No dia 26 de outubro, a Comissão de Educação da Câmara dos Deputados aprovou uma proposta crucial que estabelece uma campanha de conscientização e combate a crimes digitais, com foco na proteção de crianças, adolescentes e pessoas com deficiência. O texto aprovado é um substitutivo da relatora, deputada Franciane Bayer (Republicanos-RS), ao Projeto de Lei 177/24, de autoria do deputado licenciado Saullo Vianna (União-AM), e ao apensado PL 349/24, da deputada Maria Rosa (Republicanos-SP).
A proposta original visava apenas a conscientização em relação a crimes cibernéticos afetando crianças e adolescentes, mas o substitutivo ampliou o alcance para incluir pessoas com deficiência, em uma tentativa de abordar a questão de maneira mais abrangente. Na visão da relatora, o uso da tecnologia para fins que possam comprometer os direitos humanos é “inadmissível”.
“É inadmissível que a tecnologia seja utilizada com finalidade tão absurda, eticamente condenável e flagrantemente violadora dos direitos humanos e da integridade das pessoas”, afirmou a deputada.
A campanha que se propõe será realizada pelo governo federal em parceria com estados, municípios e entidades da sociedade civil. As ações incluirão palestras, congressos e seminários para discutir ética e as consequências dos crimes digitais. Além disso, haverá a divulgação de informações por meio de plataformas digitais e tradicionais, com o objetivo de educar a população sobre as melhores práticas de combate a esses crimes.
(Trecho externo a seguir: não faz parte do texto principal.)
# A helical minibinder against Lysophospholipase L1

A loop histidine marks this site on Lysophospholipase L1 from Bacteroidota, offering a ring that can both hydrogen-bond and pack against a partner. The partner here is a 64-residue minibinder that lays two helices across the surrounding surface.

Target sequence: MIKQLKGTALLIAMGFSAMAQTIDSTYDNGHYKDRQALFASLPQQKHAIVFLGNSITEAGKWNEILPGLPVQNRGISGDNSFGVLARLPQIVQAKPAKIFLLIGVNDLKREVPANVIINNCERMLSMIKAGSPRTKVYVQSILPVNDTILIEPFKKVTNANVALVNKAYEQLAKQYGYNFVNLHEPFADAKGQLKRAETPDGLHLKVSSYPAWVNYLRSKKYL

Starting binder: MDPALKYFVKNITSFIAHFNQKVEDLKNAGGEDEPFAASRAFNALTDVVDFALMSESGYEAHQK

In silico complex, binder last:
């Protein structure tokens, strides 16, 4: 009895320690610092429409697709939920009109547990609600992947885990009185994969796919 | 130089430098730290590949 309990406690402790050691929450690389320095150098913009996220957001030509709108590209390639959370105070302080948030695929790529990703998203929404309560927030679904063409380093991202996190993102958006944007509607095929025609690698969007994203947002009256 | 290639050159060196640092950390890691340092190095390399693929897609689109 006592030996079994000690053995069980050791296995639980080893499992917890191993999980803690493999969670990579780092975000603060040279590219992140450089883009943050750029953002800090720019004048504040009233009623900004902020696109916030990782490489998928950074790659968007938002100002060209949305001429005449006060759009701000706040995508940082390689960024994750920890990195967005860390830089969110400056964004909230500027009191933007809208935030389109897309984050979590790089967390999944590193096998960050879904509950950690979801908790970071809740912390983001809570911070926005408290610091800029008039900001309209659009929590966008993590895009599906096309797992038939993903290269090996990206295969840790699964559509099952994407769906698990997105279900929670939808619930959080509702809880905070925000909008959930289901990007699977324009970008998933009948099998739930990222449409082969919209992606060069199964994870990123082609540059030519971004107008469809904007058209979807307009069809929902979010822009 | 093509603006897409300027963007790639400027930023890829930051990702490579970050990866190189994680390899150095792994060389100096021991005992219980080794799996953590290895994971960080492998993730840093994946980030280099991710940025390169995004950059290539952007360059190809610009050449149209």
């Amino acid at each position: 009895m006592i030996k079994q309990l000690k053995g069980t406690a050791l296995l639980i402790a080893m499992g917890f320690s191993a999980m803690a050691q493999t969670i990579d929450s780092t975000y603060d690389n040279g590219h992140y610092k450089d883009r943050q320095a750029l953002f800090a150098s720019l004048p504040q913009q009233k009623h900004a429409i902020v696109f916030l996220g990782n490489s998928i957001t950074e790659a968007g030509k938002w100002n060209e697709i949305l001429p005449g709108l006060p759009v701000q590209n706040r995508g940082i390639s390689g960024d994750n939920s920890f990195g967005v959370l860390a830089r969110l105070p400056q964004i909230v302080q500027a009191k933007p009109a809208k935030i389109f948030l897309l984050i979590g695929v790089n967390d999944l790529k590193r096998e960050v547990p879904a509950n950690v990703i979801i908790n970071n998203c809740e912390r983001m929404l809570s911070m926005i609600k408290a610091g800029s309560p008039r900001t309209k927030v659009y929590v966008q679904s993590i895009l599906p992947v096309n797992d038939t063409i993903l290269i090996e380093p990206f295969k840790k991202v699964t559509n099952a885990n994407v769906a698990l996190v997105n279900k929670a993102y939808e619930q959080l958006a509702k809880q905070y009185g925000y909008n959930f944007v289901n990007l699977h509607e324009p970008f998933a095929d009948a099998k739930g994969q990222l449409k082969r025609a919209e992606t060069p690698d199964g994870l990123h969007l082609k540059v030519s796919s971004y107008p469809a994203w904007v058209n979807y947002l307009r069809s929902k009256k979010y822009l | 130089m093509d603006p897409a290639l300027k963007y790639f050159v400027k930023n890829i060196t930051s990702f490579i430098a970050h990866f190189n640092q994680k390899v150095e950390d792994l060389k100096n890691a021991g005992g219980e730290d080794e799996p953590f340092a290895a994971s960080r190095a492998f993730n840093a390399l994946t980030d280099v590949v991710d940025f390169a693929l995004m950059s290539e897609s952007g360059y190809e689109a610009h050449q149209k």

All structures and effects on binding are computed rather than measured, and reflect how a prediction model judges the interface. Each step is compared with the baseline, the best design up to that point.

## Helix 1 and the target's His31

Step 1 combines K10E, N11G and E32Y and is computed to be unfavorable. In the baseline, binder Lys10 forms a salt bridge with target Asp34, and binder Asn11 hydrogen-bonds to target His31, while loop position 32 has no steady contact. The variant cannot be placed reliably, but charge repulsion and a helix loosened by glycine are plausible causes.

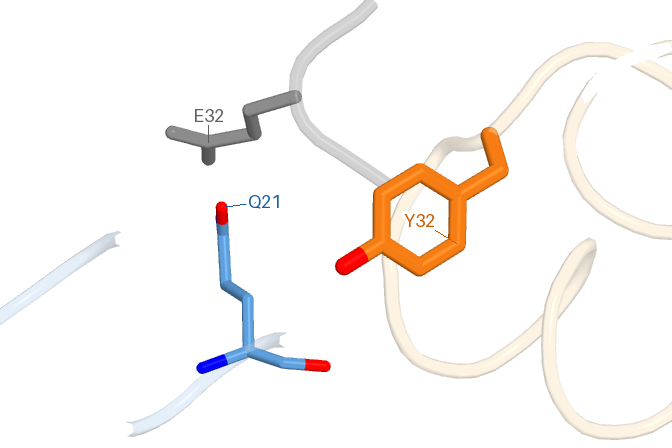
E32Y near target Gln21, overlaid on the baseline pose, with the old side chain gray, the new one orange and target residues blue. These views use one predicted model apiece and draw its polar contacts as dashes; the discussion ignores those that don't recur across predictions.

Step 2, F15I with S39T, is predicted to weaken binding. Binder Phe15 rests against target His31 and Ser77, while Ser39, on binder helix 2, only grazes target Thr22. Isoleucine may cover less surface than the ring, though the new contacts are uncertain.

Entre os objetivos da campanha, destaca-se a capacitação de profissionais da educação para que eles possam reconhecer e enfrentar condutas ilícitas de forma eficaz. A legislação propõe também alterações no Estatuto da Criança e do Adolescente, prevendo ações educativas para a prevenção de crimes cibernéticos, além de medidas que constem no Estatuto da Pessoa com Deficiência, assegurando que o Estado atue de forma educacional e preventiva.
As despesas relacionadas à implementação da campanha poderão ser financiadas através de recursos do Fundo de Direitos Difusos (conforme a Lei 7.347/95), além de dotações orçamentárias, convênios e doações.
Esta importante proposta ainda passará pela análise de várias comissões, e, para sua aprovação final, deve ser submetida à votação na Câmara e no Senado. Se aprovada, representa um avanço significativo na proteção de grupos vulneráveis em um cenário tecnológico em constante evolução.
“A eficácia dessa medida depende da articulação entre os diversos entes federados e da conscientização da sociedade civil”, ressaltou um especialista na área jurídica.
A medida esperada pode ter impactos profundos na conscientização sobre a utilização responsável da tecnologia e na proteção dos direitos humanos, especialmente em um contexto onde as crimes digitais estão em ascensão. Essa reflexão é fundamental para advogados e estudantes de Direito que buscam compreender a relação entre tecnologia, legislação e direitos fundamentais.